Due giorni dopo la conclusiva bolla papale del 14 genn. 1460 il C. lasciò Mantova, con Alessandro Gonzaga, e, accompagnato il pontefice a Ferrara, si recò a Venezia. Qui fu accolto onorevolmente e il Senato gli conferì, insieme con i due fratelli, il patriziato veneto. Nello stesso anno, mentre era in atto nel Regno la guerra di successione, Pio Il da Siena diede al C. l'incarico di impedire la defezione di Tivoli. Il C. ottemperò all'ordine, dopo aver sottomesso anche Spoleto, che si era sollevata. Nel marzo del 1463 ricevette dal papa l'ingiunzione di smantellare le fortificazioni di Lariano, che egli stava rimunendo, senza averne ottenuto il permesso.
Il C. morì il 24 del medesimo mese, di podagra, e fu seppellito nella basilica dei SS. Apostoli, nella cappella di S. Francesco.
Il giorno della sua morte, il papa inviò a casa sua cinquecento armati, ufficialmente per cercare ancora i denari di Martino V, ma forse per impadronirsi del fratello Antonio.
Al C., che era stato arciprete della basilica lateranense, aveva dedicato la sua tragedia Hiempsal Leonardo Dati e una traduzione di Aristotele Giorgio di Trebisonda, alcuni versi G. A. Campano e il Porcellio. Per la sua morte il vescovo Niccolò Palmeri compose un poema in versi e un'orazione in prosa.

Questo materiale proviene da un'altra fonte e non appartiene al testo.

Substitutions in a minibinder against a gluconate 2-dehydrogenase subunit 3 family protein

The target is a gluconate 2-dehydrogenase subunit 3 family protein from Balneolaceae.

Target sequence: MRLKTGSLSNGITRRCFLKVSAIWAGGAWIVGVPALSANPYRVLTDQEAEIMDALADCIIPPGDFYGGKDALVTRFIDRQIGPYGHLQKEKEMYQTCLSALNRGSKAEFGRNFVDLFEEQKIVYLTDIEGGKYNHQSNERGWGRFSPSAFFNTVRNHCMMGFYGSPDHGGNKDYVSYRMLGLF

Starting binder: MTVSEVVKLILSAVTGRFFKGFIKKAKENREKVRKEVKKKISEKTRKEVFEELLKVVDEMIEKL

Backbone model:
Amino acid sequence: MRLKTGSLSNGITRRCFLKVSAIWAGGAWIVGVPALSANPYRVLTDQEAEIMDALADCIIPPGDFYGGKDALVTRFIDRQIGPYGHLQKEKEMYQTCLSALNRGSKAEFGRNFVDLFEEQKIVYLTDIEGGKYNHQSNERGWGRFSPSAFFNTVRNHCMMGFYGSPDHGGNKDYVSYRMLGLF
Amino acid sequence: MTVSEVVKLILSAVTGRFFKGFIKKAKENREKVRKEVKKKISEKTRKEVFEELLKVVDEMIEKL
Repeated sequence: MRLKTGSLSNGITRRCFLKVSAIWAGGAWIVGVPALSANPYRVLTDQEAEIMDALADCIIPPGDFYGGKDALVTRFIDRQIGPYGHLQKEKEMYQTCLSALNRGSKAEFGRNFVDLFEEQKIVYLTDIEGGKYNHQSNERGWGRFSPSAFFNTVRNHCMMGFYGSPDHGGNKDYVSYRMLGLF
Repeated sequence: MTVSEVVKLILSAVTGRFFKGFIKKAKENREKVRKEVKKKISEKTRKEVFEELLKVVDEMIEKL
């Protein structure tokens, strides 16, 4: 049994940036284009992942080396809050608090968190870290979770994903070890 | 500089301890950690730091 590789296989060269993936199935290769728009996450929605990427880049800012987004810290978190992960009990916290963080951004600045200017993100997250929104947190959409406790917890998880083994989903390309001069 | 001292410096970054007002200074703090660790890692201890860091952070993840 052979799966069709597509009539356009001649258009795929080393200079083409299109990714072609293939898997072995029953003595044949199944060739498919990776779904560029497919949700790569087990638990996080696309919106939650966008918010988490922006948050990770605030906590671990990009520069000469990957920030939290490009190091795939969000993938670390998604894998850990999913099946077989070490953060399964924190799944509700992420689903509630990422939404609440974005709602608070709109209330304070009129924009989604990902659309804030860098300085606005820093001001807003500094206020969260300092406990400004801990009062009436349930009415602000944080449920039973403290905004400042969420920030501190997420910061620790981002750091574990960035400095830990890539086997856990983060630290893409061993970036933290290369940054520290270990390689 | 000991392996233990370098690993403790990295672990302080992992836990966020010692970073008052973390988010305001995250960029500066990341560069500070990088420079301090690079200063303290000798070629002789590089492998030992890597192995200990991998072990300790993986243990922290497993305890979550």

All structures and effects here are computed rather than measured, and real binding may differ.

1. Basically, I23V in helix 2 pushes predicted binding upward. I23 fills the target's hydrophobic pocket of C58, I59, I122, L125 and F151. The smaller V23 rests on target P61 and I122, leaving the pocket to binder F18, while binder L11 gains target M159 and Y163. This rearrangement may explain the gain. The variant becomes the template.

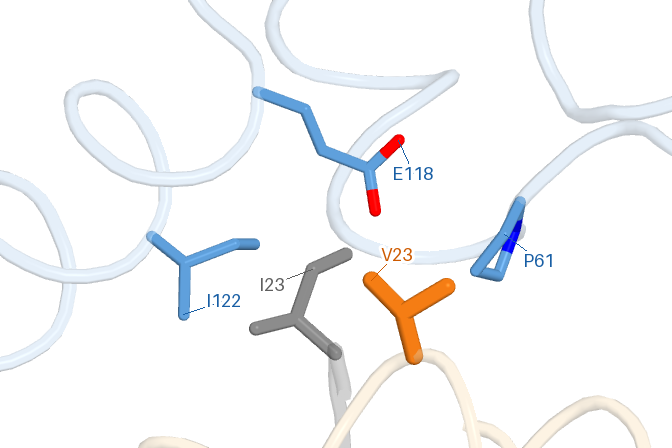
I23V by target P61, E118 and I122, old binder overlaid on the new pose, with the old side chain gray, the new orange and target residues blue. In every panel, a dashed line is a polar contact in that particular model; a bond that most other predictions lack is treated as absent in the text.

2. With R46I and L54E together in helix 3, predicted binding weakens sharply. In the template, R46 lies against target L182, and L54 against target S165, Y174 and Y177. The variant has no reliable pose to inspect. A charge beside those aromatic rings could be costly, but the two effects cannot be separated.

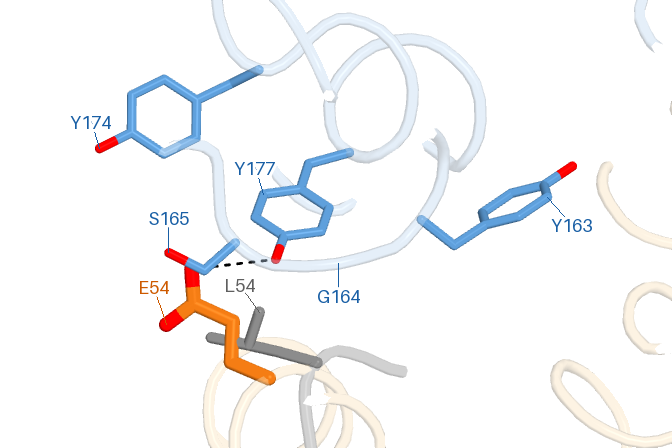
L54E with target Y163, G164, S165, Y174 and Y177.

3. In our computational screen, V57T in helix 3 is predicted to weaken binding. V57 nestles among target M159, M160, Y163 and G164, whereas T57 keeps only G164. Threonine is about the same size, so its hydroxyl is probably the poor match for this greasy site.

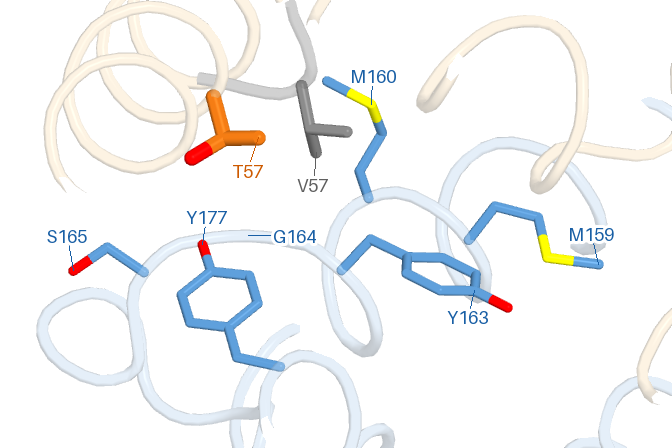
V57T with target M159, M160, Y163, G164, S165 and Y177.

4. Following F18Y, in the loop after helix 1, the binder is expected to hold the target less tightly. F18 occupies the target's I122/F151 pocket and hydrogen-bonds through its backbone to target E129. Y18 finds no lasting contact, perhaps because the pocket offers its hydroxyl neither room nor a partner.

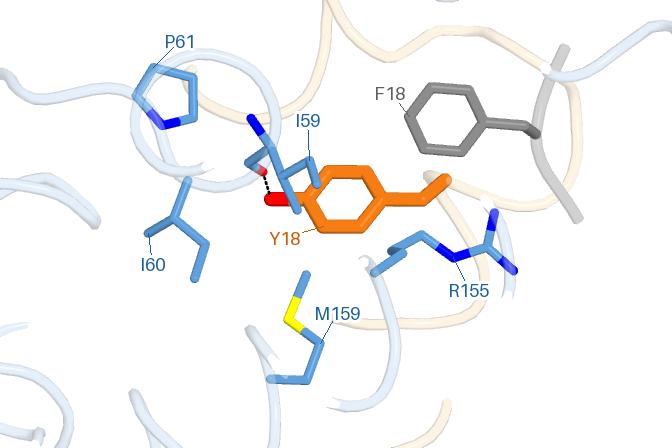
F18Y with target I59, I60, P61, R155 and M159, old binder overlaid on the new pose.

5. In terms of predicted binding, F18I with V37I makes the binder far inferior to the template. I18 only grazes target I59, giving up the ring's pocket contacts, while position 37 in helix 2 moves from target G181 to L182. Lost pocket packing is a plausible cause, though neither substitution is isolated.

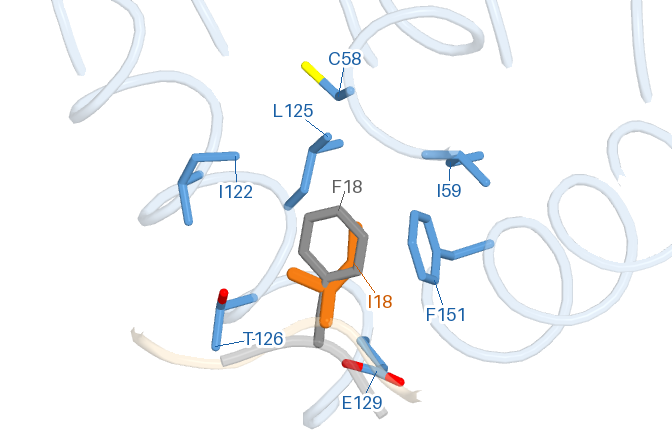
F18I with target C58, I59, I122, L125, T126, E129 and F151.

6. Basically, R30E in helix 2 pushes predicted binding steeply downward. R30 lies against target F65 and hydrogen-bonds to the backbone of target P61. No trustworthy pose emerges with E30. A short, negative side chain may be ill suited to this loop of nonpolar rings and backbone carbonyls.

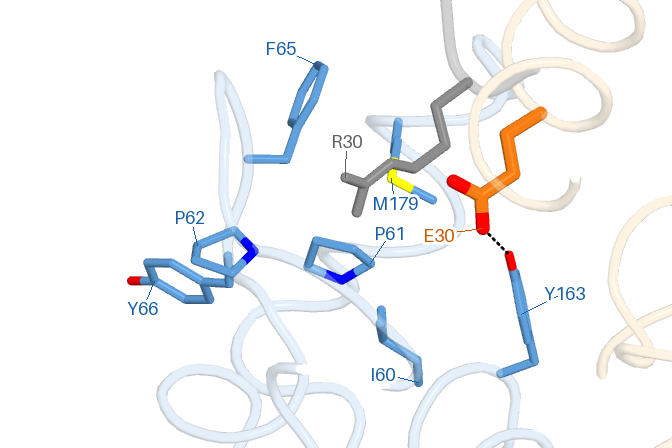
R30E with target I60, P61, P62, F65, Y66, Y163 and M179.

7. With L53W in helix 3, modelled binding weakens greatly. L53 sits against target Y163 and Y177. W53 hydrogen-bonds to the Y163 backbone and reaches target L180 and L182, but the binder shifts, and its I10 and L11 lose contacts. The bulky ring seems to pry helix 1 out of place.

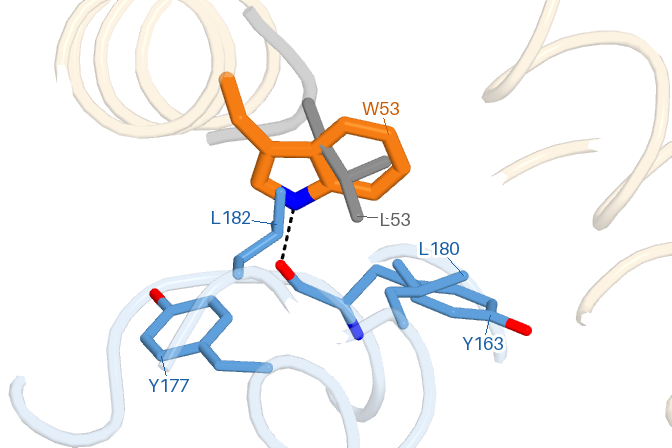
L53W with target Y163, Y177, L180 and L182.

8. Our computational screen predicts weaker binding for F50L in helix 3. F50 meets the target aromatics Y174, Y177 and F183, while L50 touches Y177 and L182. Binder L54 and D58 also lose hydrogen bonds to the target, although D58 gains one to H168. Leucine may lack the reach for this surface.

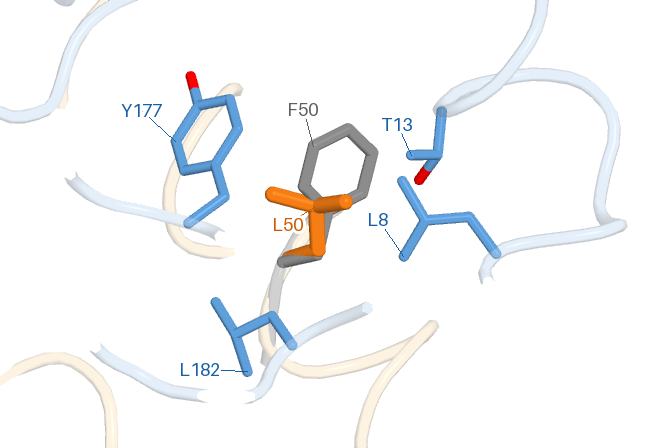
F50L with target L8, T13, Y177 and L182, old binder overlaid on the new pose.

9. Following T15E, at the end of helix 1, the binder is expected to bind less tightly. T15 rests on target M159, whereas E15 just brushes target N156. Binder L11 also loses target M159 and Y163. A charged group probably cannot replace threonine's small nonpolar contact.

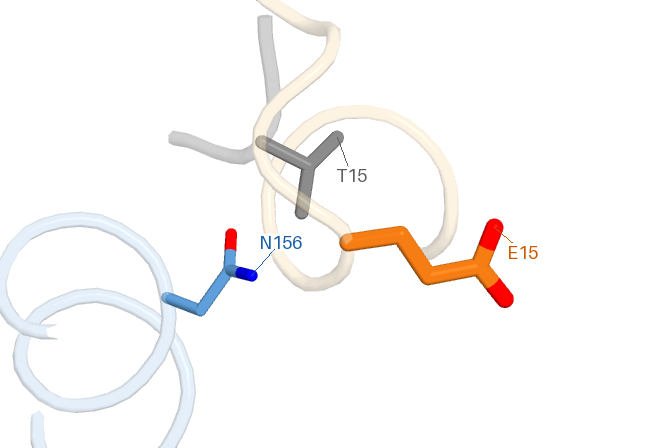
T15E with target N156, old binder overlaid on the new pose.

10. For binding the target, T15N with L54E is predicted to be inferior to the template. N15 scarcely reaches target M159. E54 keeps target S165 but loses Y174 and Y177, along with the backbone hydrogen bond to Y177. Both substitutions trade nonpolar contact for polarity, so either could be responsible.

Pio II nei suoi Commentari (Francofurti 1614, p. 300) lo aveva definito "miti vir ingenio, literarum cultor, quem nemo potuisset non amare" e in una lettera al cardinal Carvajal del 1453 circa (R. Wolkan, Der Briefwechsel des Eneas Silvius Piccolomini, III, 1, Wien 1918, p. 115): "vir honesti atque ameni ingenii ac verus elegantiarum cultor".